OJK Perketat Aturan Penagihan Utang oleh Debt Collector

Aturan mengenai penagihan utang oleh pihak penagih atau debt collector kini telah ditetapkan secara ketat oleh Otoritas Jasa Keuangan (OJK). Langkah penagihan kredit dan pembiayaan ini tidak dapat dilakukan secara sembarangan oleh para penyedia jasa.

Seperti dilansir dari Detik Finance, regulasi terbaru mengenai aktivitas penagihan ini tertuang dalam POJK Nomor 22 Tahun 2023. Peraturan tersebut hadir menggantikan POJK Nomor 6 Tahun 2022 tentang Perlindungan Konsumen dan Masyarakat di Sektor Jasa Keuangan.

Dalam aturan terbaru ini, setiap tenaga penagih wajib membawa dan menggunakan kartu identitas resmi. Identitas tersebut harus dikeluarkan oleh pihak lain yang bekerja sama dengan Penyelenggara dan dilengkapi dengan foto diri penagih.

Proses penagihan juga dilarang keras menggunakan unsur ancaman, kekerasan, atau tindakan yang bertujuan mempermalukan Penerima Dana.
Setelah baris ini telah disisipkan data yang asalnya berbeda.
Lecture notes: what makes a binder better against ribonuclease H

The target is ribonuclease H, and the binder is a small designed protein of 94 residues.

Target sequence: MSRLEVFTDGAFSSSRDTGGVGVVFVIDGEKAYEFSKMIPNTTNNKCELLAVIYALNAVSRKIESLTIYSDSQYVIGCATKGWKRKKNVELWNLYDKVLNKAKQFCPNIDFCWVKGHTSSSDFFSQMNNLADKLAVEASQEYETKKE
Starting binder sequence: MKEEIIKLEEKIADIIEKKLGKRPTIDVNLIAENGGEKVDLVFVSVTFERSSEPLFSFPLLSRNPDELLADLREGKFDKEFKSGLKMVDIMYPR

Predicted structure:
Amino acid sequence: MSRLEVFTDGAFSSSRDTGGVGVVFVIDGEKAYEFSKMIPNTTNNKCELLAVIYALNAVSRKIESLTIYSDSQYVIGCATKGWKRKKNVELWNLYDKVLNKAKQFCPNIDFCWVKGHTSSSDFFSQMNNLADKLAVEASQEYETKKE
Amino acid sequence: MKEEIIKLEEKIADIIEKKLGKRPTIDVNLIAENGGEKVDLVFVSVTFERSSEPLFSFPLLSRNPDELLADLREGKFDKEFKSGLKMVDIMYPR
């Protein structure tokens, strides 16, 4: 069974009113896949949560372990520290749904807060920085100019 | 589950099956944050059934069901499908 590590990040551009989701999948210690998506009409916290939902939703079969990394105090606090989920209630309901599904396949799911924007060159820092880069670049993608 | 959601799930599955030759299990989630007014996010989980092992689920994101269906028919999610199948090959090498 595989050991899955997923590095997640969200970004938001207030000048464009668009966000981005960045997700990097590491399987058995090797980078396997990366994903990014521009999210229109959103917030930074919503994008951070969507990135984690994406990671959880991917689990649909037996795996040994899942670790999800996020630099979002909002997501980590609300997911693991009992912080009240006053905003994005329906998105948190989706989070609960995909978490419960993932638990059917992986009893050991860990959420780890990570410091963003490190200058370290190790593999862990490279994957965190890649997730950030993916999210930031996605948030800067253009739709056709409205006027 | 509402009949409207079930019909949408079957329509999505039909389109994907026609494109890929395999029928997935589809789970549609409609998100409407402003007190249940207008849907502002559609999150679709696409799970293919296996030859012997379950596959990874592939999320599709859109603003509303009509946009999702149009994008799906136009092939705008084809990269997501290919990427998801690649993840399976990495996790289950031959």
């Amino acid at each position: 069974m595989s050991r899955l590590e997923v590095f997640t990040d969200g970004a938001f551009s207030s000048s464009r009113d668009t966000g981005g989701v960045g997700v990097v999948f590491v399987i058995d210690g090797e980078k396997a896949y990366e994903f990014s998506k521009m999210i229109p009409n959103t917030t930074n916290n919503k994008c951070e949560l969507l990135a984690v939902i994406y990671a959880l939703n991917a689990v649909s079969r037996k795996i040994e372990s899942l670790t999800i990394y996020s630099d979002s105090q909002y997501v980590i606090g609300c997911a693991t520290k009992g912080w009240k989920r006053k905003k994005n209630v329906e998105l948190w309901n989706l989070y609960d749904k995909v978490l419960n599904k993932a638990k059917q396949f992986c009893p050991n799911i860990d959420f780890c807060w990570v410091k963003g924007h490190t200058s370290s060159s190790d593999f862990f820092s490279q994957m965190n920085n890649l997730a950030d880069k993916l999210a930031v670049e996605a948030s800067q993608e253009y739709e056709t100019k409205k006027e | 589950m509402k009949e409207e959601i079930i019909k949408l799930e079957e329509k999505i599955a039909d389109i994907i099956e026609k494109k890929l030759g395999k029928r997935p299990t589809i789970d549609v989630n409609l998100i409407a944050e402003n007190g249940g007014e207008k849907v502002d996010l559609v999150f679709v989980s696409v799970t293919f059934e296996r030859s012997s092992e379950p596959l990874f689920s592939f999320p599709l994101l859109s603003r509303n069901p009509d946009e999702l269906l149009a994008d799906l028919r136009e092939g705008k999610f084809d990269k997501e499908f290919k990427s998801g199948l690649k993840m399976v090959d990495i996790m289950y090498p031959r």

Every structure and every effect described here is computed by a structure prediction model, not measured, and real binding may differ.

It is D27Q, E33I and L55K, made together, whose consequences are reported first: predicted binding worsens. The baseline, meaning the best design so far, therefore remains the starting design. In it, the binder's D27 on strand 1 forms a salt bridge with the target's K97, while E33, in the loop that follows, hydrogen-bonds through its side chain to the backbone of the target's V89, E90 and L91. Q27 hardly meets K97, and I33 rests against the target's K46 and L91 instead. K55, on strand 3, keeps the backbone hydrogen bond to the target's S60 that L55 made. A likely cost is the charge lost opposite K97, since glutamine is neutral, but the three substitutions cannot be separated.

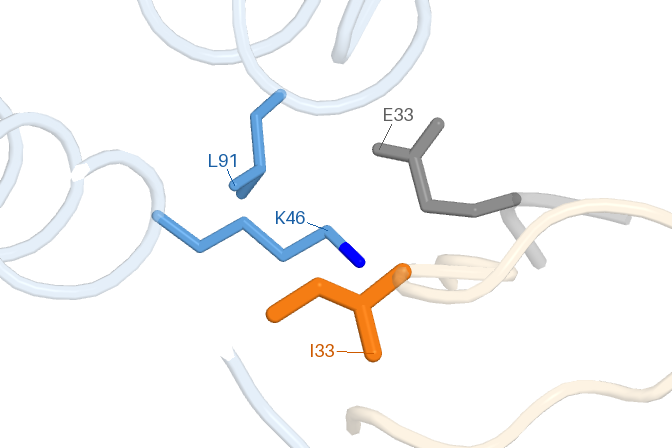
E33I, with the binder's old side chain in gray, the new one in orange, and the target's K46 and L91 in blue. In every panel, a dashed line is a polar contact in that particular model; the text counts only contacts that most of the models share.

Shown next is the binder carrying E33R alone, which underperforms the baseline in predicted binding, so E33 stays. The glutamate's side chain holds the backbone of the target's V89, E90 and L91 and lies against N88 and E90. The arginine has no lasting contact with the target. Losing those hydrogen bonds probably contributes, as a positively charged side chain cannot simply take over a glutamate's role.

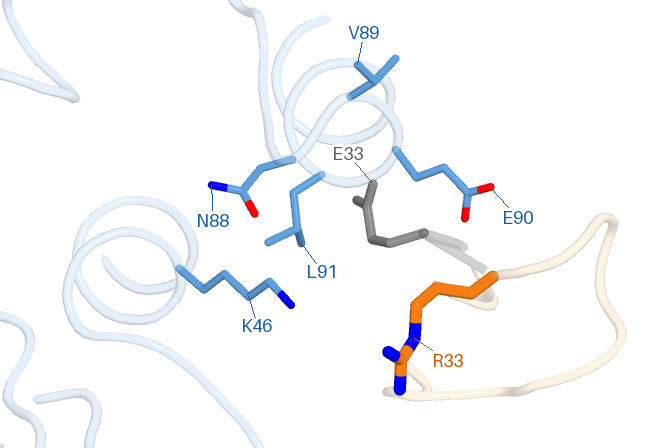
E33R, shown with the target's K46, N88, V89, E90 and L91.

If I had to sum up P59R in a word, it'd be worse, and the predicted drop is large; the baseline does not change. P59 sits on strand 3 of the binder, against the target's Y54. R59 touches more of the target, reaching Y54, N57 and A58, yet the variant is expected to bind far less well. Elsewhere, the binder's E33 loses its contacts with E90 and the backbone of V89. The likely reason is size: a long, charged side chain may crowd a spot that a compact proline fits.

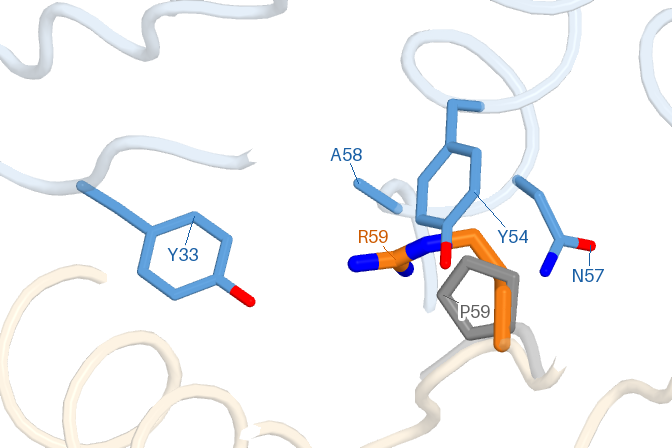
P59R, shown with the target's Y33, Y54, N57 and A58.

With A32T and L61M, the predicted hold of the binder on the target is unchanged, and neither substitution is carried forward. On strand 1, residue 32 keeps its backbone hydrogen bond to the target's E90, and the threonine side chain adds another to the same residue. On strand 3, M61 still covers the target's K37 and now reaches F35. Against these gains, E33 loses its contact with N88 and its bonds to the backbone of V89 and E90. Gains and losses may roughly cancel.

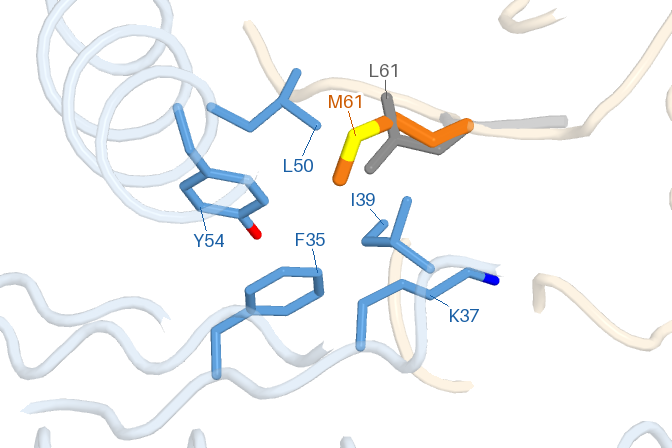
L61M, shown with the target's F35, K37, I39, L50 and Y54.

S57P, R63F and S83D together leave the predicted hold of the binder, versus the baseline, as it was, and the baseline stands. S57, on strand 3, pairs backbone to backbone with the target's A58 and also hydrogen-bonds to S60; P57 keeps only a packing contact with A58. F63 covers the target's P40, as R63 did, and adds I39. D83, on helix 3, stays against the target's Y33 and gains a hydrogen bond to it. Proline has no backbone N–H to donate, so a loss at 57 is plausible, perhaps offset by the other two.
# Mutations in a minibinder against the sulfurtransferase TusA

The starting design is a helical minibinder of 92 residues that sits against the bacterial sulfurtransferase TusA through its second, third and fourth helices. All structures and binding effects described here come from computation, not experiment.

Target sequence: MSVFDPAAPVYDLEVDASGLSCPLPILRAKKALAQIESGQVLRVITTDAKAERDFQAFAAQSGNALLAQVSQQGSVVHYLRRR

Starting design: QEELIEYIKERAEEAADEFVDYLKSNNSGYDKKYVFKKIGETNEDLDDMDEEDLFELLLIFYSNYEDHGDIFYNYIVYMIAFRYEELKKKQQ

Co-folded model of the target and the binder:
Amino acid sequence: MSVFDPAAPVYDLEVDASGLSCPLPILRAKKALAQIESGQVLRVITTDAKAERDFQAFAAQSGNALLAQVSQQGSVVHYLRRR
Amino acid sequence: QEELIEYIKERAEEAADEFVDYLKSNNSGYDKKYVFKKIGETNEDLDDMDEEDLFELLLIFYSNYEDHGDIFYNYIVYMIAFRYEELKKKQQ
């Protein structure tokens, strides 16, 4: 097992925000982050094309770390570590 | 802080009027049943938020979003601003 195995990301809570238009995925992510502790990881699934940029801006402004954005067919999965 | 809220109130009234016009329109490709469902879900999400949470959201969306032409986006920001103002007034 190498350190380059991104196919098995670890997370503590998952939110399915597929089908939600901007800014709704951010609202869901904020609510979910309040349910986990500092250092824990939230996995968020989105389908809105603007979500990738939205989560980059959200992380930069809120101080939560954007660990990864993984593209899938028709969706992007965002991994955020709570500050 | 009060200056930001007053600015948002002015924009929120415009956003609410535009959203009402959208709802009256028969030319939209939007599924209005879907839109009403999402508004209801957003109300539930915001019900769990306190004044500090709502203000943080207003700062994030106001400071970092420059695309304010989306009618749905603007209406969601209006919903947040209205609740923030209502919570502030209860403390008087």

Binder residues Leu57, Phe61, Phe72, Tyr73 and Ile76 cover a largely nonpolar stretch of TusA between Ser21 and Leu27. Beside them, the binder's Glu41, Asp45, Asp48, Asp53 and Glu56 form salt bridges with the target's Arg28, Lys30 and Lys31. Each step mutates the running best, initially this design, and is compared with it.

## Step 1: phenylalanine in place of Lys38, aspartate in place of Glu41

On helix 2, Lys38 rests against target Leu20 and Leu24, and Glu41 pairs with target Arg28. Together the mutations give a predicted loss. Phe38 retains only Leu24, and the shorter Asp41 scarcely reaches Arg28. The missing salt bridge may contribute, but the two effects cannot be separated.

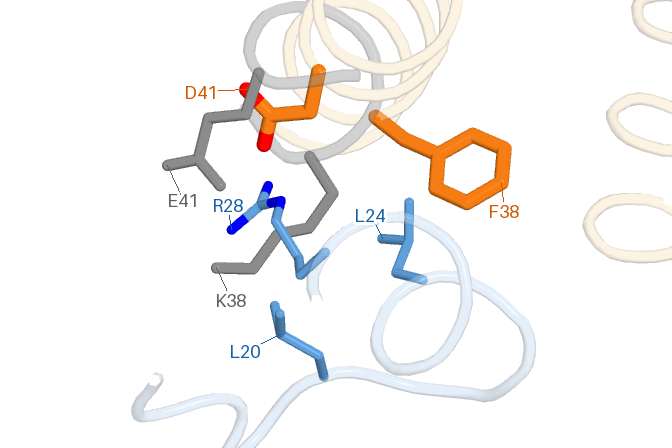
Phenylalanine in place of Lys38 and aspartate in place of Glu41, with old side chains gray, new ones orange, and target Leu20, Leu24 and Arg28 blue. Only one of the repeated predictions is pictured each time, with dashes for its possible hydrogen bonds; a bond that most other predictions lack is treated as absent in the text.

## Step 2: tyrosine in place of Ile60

Petugas tidak diperkenankan memberikan tekanan secara fisik maupun verbal saat menemui nasabah.

Selain itu, tindakan intimidasi serta perundangan cyber (cyber bullying) yang merendahkan suku, agama, ras, antargolongan (SARA), harkat, dan martabat wajib dihindari. Larangan ini berlaku baik di dunia nyata maupun dunia maya terhadap Penerima Dana, kontak darurat, kerabat, rekan, hingga keluarga.

OJK juga menegaskan bahwa penagihan tidak boleh menyasar pihak lain di luar Penerima Dana. Penggunaan sarana komunikasi untuk menagih secara terus-menerus yang mengganggu kenyamanan juga dilarang.

Lokasi penagihan hanya diperbolehkan melalui jalur pribadi, alamat tempat penagihan, atau domisili resmi Penerima Dana. Waktu operasional penagihan dibatasi hanya pada pukul 08.00 sampai dengan pukul 20.00 wilayah waktu alamat Penerima Dana.

Kegiatan penagihan di luar lokasi dan waktu yang telah ditentukan tersebut hanya dapat dilaksanakan jika ada persetujuan atau perjanjian terlebih dahulu dengan Penerima Dana.

Dokumen yang Wajib Dibawa Saat Penagihan

Saat menjalankan tugasnya, debt collector diharuskan membawa dokumen lengkap yang menunjukkan transparansi data pendanaan. Dokumen pertama adalah informasi valid mengenai jumlah hari keterlambatan kewajiban pembayaran nasabah.

Dokumen berikutnya berisi posisi akhir total pendanaan yang belum dilunasi atau nilai pokok terutang. Petugas juga wajib menyertakan rincian bunga yang harus dibayar serta denda yang terutang secara jelas.

Mekanisme Pengaduan Pelanggaran Penagihan

Masyarakat yang menemukan pelanggaran oleh penagih utang dari lembaga yang berizin OJK dapat melakukan pelaporan resmi. Pengaduan tersebut dapat dikirimkan melalui situs kontak157.ojk.go.id atau lewat sambungan telepon di nomor 157.

Laporan pelanggaran juga dapat dilayangkan melalui email resmi di [email protected] dengan menyertakan informasi kronologi secara lengkap. Layanan kontak OJK ini disediakan untuk memfasilitasi pertanyaan seputar pelaku jasa keuangan hingga penyampaian pengaduan konsumen.